Just get here, Uncle Jake, she thought. Once we’re together we’ll work it out. I know we can. She loved her Uncle Jake like a second father, and he loved her like the daughter he’d never had. She wasn’t going to let these mean people hurt him, no matter how omnipotent they seemed to be. As long as she had an ounce of strength left in her body they weren’t going to get what they wanted. Uncle Jake didn’t have much longer to live. He knew that and he didn’t try to hide it from her. She appreciated that, his honesty. She appreciated everything about him. She wasn’t going to stand by and watch somebody make a guinea pig out of him during his last days.

She told him so later that night.

“What do you mean,” he thought at her, “your house is bugged?”

“Didn’t you ever see any spy pictures, Uncle Jake? You know, bugs. Listening devices. They’re on all our telephones and all over the house. I probably didn’t even find all of them. Somebody’s monitoring our house.”

“I don’t see spy movies, Mandy, but I watch the news. I know what bugs are. I just… it’s hard to believe.” Why should it be? He asked himself. That business outside Phoenix a while back, that was hard to believe, too. Stopping that truck the way he had was even harder to believe, but it had happened.

“Don’t worry, Mandy,” he told her. “I know how to stop them bothering me now.”

Her reply was tinged with exasperation. “Uncle Jake, it’s not that easy. These are smart people. They have money, and they want you. You’re just one man.”

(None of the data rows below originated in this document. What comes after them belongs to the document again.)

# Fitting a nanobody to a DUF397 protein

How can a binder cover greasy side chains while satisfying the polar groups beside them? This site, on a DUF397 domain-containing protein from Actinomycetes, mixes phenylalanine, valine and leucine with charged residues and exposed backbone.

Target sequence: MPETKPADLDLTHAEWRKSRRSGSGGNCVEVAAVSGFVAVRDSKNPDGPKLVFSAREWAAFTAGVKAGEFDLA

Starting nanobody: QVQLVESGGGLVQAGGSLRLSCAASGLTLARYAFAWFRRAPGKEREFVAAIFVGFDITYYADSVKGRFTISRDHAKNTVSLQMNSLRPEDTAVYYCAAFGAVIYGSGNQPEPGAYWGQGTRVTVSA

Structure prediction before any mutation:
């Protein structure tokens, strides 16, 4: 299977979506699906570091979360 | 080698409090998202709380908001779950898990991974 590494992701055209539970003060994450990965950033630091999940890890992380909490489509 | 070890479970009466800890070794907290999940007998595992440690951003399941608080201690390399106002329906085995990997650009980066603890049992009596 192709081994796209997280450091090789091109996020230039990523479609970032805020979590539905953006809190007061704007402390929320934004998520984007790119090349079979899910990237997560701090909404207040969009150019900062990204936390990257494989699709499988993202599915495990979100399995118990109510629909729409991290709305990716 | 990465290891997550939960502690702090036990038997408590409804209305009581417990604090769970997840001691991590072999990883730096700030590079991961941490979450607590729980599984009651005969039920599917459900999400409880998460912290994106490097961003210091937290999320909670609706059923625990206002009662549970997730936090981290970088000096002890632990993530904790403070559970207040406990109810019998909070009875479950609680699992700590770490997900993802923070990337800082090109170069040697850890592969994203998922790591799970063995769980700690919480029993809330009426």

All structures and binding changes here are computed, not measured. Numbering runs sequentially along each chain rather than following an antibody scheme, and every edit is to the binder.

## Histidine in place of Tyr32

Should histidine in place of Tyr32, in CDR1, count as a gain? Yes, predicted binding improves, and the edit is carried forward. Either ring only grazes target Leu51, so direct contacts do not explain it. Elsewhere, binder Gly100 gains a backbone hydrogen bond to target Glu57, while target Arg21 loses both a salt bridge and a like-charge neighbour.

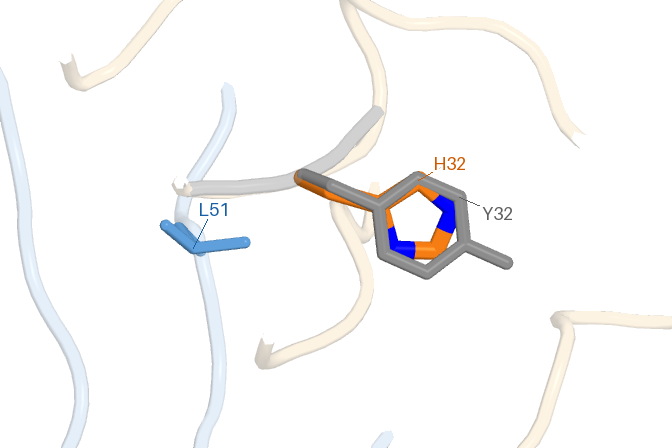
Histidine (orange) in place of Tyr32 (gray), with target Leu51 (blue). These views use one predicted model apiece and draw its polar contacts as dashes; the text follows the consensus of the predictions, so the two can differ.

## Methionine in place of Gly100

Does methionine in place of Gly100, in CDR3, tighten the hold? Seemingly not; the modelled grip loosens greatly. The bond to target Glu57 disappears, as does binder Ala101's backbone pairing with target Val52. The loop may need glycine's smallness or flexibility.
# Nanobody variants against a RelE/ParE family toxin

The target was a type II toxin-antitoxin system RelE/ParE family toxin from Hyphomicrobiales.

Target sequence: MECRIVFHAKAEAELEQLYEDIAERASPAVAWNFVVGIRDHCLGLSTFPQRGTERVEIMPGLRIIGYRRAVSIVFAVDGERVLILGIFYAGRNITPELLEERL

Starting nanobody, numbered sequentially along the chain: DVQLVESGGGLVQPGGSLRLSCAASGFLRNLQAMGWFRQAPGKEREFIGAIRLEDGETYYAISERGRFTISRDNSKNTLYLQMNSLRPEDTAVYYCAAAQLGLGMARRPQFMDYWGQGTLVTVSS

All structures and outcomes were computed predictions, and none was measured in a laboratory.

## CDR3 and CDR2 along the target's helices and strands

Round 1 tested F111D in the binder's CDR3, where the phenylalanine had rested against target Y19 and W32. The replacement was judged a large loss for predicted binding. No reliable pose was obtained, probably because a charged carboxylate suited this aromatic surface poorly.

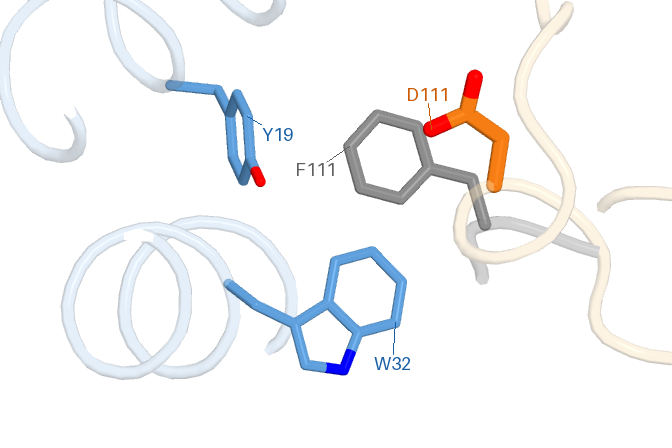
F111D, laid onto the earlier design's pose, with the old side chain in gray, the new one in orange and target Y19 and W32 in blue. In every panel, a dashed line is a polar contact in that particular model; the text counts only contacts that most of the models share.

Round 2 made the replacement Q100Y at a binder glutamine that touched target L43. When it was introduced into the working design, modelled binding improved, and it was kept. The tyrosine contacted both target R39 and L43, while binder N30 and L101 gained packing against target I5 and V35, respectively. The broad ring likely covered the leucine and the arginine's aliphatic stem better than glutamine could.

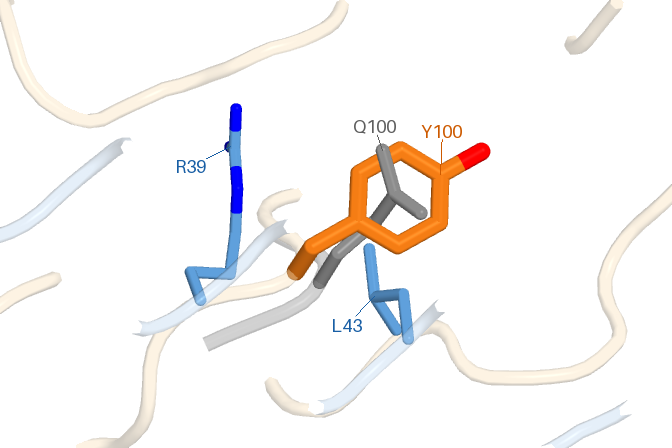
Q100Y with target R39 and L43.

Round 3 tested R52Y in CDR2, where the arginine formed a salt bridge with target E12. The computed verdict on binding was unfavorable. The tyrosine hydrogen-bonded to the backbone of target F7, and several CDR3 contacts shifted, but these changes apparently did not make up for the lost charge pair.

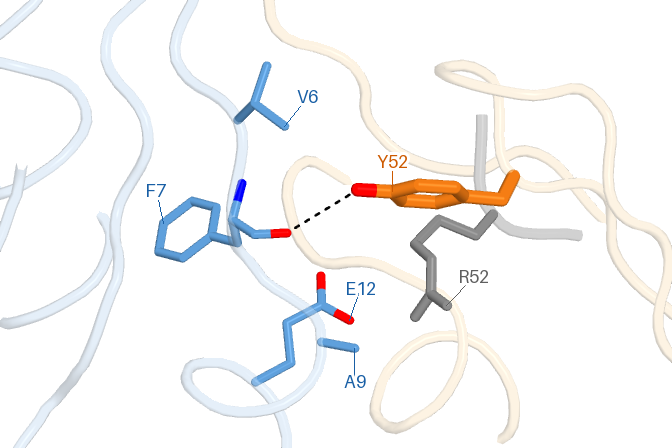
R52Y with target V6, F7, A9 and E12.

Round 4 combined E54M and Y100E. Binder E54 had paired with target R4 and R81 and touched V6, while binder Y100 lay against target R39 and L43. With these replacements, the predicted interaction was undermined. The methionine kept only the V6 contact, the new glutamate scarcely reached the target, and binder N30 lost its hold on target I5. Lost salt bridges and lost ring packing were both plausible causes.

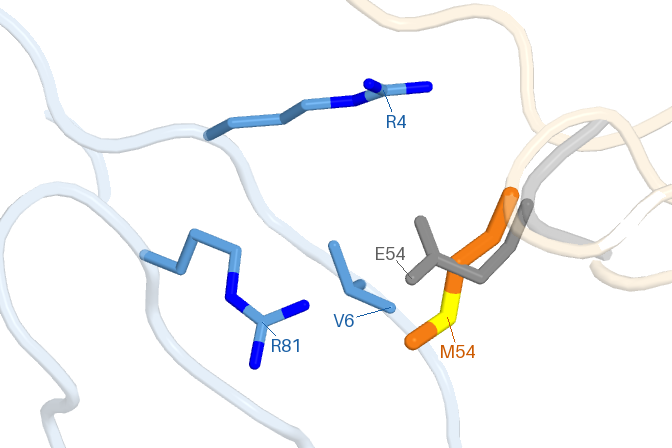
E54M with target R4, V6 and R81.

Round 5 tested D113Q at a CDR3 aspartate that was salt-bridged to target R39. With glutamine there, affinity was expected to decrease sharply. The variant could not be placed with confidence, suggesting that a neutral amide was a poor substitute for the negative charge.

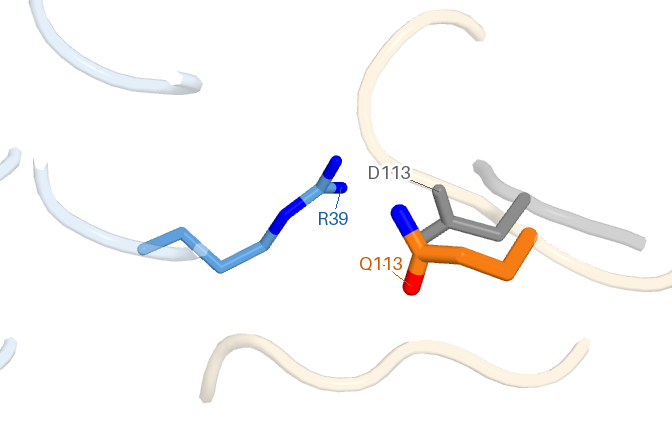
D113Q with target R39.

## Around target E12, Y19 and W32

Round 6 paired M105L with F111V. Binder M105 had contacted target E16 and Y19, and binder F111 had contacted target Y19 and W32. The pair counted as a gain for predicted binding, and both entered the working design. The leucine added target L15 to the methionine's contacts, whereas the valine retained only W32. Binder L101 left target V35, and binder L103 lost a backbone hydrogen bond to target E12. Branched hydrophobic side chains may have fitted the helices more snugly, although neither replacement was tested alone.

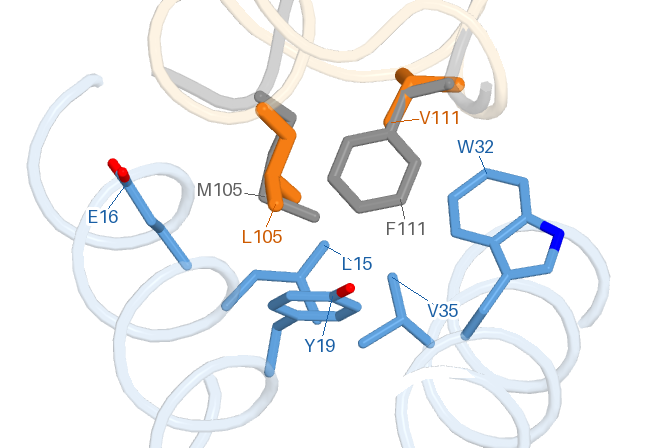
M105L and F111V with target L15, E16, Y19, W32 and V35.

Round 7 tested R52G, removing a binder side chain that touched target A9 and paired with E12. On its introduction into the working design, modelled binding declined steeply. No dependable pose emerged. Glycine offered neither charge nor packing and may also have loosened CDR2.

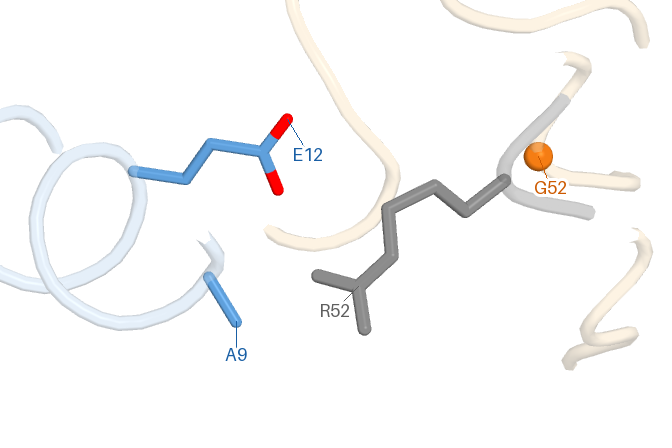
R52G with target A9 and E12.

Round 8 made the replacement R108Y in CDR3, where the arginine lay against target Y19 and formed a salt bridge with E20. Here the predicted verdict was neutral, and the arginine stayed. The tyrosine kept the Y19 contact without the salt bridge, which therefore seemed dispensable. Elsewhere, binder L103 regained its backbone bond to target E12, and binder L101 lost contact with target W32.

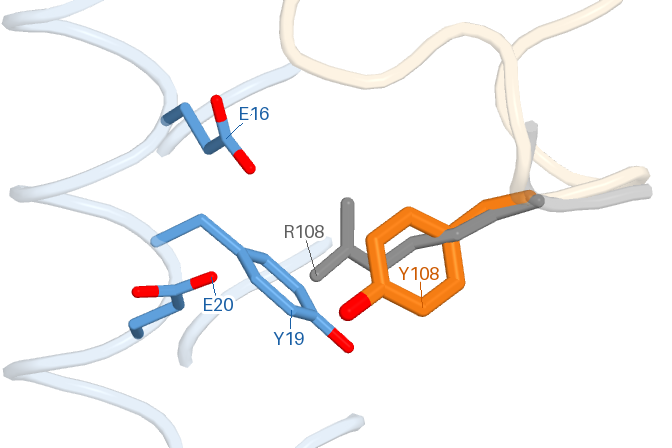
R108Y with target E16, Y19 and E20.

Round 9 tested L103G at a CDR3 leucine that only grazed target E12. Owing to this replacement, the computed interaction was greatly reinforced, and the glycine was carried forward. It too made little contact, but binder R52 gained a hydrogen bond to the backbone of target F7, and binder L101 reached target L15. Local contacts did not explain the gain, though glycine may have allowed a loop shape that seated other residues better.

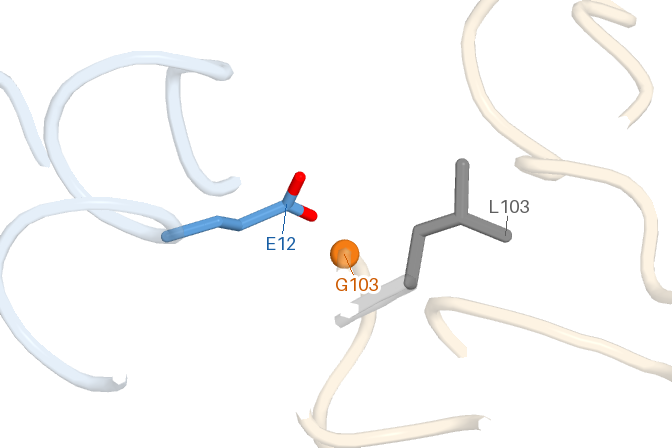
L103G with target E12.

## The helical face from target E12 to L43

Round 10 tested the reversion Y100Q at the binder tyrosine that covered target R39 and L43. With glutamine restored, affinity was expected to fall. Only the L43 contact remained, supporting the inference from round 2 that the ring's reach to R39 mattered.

“I’ll take the wheels off any car they send after me.” He was feeling pretty good about himself.

“Listen to me, Uncle Jake. You didn’t listen to me. These people that want you, they’re smart. They’ll figure out you did that to their truck and they won’t give you a chance to do it again.”

“Then how are they going to catch me?”

“They’ll be a lot more subtle the next time, Uncle Jake. Now that they know they can’t run your car off the road, they won’t try to.”

The humming of cars caressing the nearby interstate reached him faintly, there on the bed in the motel room. “What else can I do, Mandy?”

“First off you’ve got to get rid of the car you’re using, Uncle Jake.”

“Get rid of the Galaxie? Mandy, I’ve had that car over twenty years. I can’t just dump it. Besides, if I get rid of the car how am I going to…?”

“You’ve got to get rid of it, Uncle Jake. That’s how they traced you the first time.”